**TASK OBJECTIVE**: Word for word, retype the first line of the records and every following line through the one containing "Predicted complex (target, then".
◆ ◆ ◆ ◆ ◆
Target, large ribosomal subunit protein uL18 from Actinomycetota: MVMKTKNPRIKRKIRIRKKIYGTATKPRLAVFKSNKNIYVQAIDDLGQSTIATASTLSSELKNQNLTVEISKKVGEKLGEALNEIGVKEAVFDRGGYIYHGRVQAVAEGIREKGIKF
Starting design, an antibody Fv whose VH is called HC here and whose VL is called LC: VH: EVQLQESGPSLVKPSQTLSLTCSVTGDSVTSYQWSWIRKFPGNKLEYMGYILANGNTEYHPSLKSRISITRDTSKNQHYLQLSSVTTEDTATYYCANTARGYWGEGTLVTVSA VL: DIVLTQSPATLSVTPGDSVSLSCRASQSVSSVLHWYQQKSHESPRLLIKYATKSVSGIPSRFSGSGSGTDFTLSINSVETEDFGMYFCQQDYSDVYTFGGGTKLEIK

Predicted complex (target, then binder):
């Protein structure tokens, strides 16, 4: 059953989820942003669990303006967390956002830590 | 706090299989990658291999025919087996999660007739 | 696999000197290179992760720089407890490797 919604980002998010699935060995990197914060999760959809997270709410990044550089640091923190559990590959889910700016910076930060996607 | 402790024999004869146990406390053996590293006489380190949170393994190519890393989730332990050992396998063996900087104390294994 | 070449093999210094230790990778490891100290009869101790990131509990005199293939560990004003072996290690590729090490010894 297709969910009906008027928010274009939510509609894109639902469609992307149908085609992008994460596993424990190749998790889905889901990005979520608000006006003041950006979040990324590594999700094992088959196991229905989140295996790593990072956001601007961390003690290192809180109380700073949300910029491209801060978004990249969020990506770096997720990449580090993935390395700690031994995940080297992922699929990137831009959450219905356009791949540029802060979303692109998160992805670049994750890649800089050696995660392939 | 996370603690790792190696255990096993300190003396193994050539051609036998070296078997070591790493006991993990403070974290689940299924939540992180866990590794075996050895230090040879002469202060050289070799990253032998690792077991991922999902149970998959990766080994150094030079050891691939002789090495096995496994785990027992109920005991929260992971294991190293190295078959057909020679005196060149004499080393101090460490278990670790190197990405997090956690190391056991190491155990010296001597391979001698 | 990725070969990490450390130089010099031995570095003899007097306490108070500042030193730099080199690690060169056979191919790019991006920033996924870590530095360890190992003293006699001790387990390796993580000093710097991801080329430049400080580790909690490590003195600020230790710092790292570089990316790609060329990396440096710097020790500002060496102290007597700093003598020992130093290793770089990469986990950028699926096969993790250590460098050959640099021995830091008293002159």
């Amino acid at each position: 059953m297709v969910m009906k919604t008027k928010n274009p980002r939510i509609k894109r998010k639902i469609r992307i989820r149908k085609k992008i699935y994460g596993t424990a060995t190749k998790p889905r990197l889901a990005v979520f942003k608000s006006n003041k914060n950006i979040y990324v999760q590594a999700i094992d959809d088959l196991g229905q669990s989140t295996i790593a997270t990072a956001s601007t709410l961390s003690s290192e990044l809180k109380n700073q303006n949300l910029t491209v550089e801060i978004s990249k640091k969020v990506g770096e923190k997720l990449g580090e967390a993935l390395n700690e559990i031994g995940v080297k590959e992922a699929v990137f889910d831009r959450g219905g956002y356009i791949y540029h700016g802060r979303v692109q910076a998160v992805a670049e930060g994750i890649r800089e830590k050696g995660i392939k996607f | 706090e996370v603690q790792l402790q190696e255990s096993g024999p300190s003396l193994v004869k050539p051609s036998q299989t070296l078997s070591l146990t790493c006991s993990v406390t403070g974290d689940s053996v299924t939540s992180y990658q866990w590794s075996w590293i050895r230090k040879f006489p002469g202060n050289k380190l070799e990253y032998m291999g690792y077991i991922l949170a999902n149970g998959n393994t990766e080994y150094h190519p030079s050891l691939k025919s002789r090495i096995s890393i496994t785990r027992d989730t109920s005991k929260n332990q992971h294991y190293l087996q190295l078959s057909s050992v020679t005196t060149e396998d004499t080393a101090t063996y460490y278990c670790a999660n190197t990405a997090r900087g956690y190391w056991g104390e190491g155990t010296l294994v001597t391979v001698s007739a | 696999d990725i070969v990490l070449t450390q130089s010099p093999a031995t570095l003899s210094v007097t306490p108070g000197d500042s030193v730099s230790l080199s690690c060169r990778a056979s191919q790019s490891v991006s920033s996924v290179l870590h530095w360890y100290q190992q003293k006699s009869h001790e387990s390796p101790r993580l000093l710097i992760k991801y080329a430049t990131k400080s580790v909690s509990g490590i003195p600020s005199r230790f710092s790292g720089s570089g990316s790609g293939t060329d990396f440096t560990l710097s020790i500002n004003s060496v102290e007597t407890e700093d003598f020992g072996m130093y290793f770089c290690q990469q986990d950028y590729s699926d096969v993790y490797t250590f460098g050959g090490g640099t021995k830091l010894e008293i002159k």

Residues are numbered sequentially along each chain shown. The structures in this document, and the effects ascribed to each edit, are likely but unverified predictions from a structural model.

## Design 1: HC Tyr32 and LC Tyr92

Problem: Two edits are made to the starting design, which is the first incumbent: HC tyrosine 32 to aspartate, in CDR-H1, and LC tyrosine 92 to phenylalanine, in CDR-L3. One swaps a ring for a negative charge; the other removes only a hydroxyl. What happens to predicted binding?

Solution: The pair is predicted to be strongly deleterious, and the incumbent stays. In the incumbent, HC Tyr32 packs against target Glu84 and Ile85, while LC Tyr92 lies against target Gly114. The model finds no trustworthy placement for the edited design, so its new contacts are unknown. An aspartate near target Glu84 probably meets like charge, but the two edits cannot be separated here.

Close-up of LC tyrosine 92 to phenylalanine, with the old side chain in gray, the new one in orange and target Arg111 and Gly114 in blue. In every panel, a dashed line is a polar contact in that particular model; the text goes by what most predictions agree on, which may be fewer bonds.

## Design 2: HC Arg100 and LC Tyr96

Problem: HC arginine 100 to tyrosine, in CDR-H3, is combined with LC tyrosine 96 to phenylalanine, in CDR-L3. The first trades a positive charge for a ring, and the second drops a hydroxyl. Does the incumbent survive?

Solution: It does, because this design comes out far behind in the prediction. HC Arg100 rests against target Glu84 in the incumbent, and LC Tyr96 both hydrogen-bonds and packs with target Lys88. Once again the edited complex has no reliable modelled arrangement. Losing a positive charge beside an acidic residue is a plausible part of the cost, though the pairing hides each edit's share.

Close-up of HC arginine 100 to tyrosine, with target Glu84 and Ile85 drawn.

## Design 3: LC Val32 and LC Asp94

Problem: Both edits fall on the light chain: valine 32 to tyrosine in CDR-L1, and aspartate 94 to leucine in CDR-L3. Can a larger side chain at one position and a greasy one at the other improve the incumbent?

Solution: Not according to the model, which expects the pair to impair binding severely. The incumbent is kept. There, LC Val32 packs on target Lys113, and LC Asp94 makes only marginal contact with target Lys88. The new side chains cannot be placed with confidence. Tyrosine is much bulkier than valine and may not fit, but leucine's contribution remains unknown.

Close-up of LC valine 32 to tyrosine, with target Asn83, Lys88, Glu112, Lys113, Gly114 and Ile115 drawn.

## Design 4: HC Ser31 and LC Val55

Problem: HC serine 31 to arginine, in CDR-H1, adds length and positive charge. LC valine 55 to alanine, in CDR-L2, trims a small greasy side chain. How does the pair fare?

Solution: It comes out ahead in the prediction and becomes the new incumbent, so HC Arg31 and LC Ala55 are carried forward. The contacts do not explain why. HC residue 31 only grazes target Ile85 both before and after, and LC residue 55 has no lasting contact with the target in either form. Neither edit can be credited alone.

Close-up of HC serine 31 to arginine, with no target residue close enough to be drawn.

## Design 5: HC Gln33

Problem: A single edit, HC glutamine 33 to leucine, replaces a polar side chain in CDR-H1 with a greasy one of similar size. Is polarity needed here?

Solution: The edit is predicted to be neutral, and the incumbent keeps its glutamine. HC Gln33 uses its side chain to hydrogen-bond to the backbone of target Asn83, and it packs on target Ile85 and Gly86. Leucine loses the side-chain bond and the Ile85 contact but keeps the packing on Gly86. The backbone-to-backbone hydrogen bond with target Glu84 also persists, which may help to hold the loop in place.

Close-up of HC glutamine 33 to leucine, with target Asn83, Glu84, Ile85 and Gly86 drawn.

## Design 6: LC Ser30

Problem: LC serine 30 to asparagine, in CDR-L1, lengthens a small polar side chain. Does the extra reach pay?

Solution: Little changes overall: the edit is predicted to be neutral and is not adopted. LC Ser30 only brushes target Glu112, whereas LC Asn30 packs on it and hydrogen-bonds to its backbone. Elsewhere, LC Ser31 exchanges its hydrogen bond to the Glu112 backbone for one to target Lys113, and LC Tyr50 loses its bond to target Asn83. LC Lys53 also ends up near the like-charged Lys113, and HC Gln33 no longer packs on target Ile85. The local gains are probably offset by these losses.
◆ ◆ ◆ ◆ ◆
**SOLVED PROBLEM**:
Target, large ribosomal subunit protein uL18 from Actinomycetota: MVMKTKNPRIKRKIRIRKKIYGTATKPRLAVFKSNKNIYVQAIDDLGQSTIATASTLSSELKNQNLTVEISKKVGEKLGEALNEIGVKEAVFDRGGYIYHGRVQAVAEGIREKGIKF
Starting design, an antibody Fv whose VH is called HC here and whose VL is called LC: VH: EVQLQESGPSLVKPSQTLSLTCSVTGDSVTSYQWSWIRKFPGNKLEYMGYILANGNTEYHPSLKSRISITRDTSKNQHYLQLSSVTTEDTATYYCANTARGYWGEGTLVTVSA VL: DIVLTQSPATLSVTPGDSVSLSCRASQSVSSVLHWYQQKSHESPRLLIKYATKSVSGIPSRFSGSGSGTDFTLSINSVETEDFGMYFCQQDYSDVYTFGGGTKLEIK

Predicted complex (target, then binder):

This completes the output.